As a "language snob", I feel that Java is hopelessly behind among JVM languages. But I also think that C# is well-designed enough that it doesn't matter whether it's the only CLR language I'll ever use. I don't know if the grandparent poster feels the same, but your post actually confirms my opinion.

Of course I have no realistic idea how Oracle would ever migrate millions of Java coders to a cleaner language. :(


>>As a "language snob", I feel that Java is hopelessly behind among JVM languages.

Java is designed by its existence to be a better C++, nothing much. Nothing changes that base design goal.

But this is a design goal for the late 80's and early 90's.

The fate of most Java-only programmers, which are uncountable today is pitiable to say at the least. Its like Dijkstra said, one must avoid prolonged exposure to bad tools. Because they permanently damage your brain. Oracle will never do away with Java, its their bait to sell their products. Most Java programmers will go the COBOL programmers way- "Employable only at MegaCorps"


> "Employable only at MegaCorps"

Usually it comes with a salary full with nice digits.

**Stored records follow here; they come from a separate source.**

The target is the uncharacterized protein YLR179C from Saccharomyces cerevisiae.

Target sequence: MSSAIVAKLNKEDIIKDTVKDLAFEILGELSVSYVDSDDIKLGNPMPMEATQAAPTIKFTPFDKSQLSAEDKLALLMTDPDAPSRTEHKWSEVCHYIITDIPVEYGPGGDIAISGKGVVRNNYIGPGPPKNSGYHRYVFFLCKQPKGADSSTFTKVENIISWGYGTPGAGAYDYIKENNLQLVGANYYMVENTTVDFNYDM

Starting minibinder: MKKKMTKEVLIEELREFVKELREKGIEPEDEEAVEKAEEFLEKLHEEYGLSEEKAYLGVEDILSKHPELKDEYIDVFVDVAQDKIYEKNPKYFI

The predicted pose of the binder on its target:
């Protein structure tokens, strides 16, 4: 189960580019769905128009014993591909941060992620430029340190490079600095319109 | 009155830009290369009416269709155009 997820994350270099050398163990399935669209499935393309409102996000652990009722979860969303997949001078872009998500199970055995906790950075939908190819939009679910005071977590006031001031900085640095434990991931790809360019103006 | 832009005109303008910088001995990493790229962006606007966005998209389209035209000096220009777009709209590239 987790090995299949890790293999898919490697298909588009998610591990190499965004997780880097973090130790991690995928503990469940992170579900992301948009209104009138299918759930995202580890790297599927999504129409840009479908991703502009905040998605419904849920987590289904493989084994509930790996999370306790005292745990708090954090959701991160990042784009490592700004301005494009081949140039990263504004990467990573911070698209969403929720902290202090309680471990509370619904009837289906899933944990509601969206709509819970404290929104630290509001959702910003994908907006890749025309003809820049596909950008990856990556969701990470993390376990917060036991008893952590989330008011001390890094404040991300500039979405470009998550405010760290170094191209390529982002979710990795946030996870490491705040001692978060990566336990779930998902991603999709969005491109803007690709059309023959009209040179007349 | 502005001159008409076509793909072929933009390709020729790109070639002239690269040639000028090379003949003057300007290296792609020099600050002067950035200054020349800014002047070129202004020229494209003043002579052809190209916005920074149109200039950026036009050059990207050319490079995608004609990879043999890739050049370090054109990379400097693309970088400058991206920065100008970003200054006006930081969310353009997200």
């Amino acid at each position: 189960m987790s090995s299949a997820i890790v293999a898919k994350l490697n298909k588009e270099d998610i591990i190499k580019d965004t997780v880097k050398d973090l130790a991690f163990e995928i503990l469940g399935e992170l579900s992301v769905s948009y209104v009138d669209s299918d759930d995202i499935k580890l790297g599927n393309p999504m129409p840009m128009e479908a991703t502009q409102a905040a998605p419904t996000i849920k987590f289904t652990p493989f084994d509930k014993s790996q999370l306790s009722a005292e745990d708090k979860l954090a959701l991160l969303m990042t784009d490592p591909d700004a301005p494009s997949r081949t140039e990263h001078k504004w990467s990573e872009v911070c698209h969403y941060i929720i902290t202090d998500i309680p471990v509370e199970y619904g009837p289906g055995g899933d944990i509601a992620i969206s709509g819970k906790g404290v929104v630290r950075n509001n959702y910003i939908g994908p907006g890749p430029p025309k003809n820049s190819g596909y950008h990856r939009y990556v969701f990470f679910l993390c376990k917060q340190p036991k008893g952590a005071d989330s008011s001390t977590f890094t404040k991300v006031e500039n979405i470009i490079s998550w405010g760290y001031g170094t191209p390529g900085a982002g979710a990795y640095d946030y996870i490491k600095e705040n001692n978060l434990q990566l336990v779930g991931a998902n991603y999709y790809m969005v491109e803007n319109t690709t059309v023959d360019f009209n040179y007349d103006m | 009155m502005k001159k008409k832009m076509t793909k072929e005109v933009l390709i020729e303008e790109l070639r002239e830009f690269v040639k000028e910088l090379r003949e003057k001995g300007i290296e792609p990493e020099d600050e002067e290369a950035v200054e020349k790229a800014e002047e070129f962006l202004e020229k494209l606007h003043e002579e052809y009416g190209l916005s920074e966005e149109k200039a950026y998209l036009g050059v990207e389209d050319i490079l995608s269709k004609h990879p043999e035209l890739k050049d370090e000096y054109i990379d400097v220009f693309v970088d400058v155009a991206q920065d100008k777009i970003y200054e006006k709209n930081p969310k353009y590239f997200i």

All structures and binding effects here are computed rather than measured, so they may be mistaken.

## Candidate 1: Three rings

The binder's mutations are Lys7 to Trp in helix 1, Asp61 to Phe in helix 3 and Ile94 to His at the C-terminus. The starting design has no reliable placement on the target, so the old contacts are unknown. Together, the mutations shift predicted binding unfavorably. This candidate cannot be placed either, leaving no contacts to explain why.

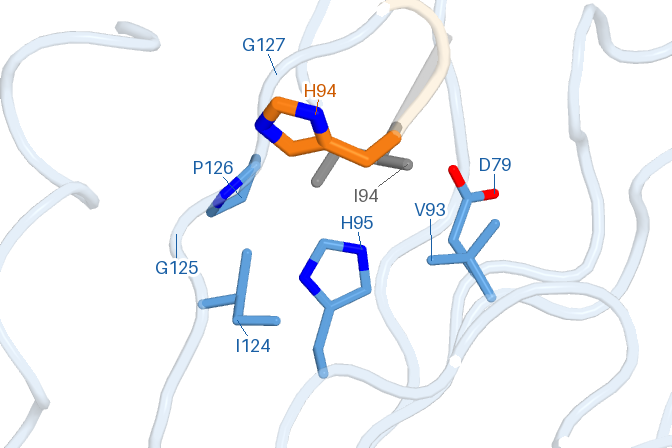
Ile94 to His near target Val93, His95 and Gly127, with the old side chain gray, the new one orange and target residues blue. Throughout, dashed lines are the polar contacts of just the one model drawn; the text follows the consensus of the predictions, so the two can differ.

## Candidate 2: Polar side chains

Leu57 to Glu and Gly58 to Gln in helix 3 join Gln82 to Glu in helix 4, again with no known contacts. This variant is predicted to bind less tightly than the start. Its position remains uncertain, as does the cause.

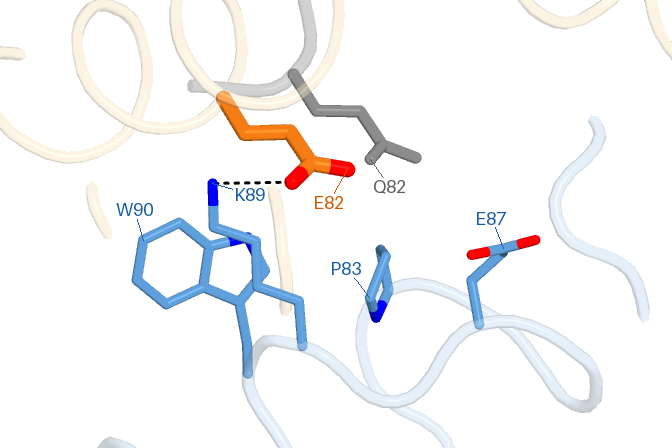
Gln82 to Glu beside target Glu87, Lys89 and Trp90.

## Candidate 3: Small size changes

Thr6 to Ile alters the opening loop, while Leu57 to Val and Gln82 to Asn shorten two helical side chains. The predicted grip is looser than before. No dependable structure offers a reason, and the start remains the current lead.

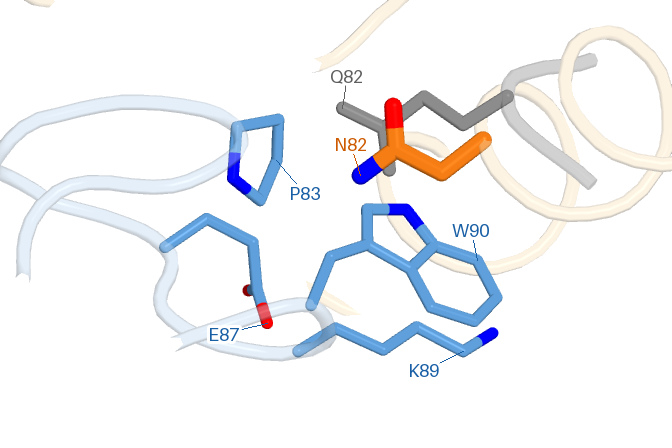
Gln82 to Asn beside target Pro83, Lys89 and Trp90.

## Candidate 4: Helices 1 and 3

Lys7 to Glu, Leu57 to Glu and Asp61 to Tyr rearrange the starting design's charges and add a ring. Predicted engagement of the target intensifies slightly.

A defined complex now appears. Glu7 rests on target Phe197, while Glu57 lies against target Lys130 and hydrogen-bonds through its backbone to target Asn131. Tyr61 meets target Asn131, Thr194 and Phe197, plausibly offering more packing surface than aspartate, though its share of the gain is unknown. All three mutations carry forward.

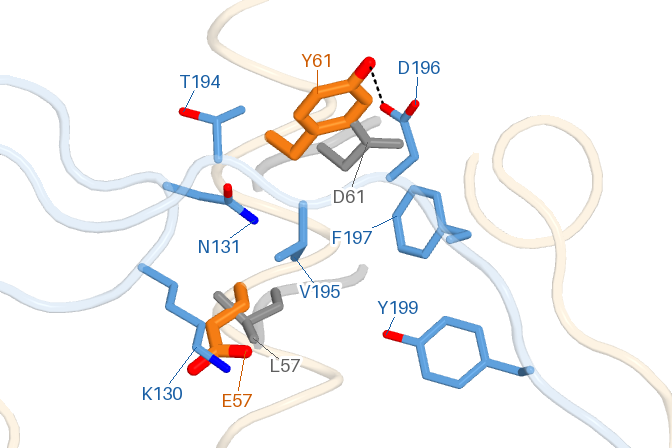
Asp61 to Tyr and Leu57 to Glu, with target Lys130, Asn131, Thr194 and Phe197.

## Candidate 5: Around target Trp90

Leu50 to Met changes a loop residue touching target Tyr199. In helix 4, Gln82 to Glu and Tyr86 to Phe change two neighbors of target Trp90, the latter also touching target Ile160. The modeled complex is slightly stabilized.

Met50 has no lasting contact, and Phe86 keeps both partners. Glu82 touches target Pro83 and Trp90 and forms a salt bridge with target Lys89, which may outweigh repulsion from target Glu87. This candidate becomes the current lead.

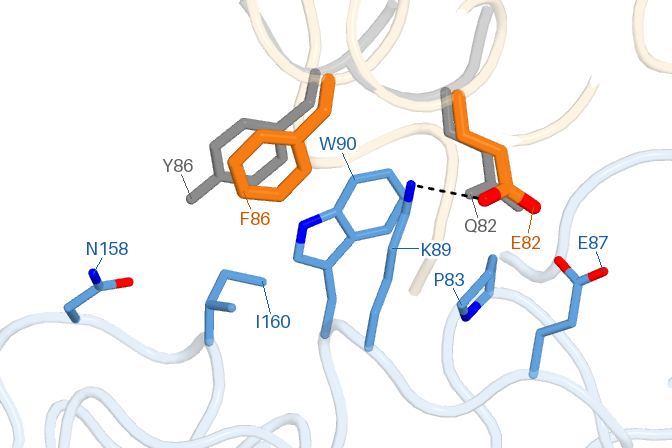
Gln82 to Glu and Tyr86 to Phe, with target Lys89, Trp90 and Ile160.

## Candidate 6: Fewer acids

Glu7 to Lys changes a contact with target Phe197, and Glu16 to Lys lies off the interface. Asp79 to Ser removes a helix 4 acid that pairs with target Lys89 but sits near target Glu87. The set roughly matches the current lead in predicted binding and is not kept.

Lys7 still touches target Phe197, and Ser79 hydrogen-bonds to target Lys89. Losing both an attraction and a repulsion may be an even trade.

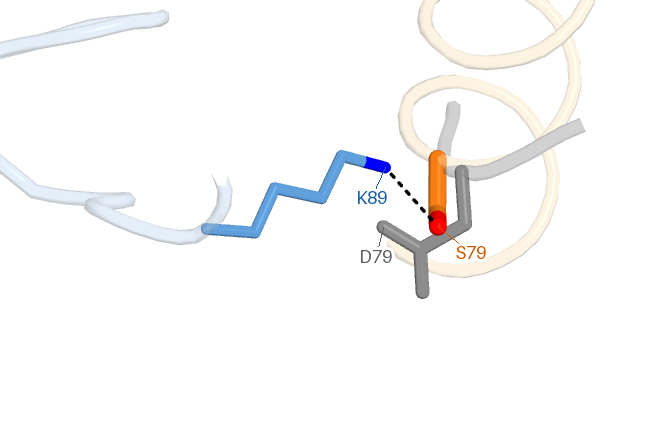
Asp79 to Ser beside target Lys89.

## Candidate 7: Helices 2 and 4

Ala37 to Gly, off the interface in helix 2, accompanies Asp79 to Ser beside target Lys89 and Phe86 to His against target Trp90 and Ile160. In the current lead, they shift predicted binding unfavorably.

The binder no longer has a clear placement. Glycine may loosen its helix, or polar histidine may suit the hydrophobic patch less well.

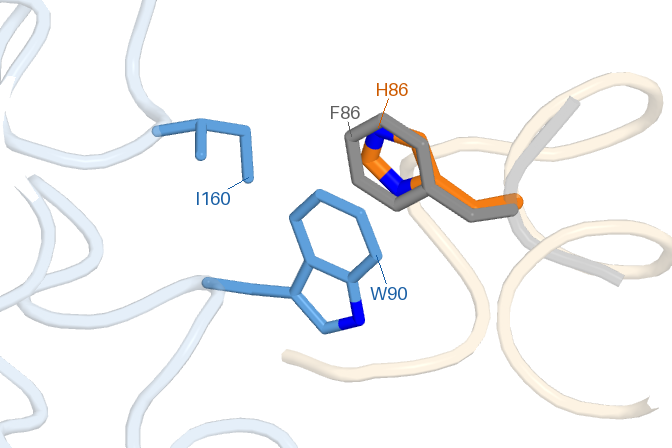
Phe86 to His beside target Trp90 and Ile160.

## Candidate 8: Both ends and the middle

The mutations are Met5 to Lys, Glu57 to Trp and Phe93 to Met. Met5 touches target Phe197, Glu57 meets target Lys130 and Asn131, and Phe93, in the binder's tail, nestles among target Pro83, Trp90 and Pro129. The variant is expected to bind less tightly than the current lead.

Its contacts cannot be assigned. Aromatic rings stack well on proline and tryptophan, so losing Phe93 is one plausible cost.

I agree with your first point. There's no reason not to make Java better.

But generics have been a fiasco. No collections of primitive types? Come on, that is a major fiasco for code that needs to be memory efficient.


Trove and Colt handle those cases fine.


Because in environments where Java is used "switch language your're using" just isn't such a viable option. Especially in the light of an option of just upgrading the language. There's nothing seriously wrong with Java that couldn't be fixed by incremental language updates - like the ones C# has received in last couple of versions.


> Because in environments where Java is used "switch language your're using" just isn't such a viable option.

I hope this excludes the education sector. Nobody should ever learn lambdas as being "implementations of a compiler-guessed interface with one non-defaulted method".


If they were solving tomorrow's problems everyone would complain about premature optimization.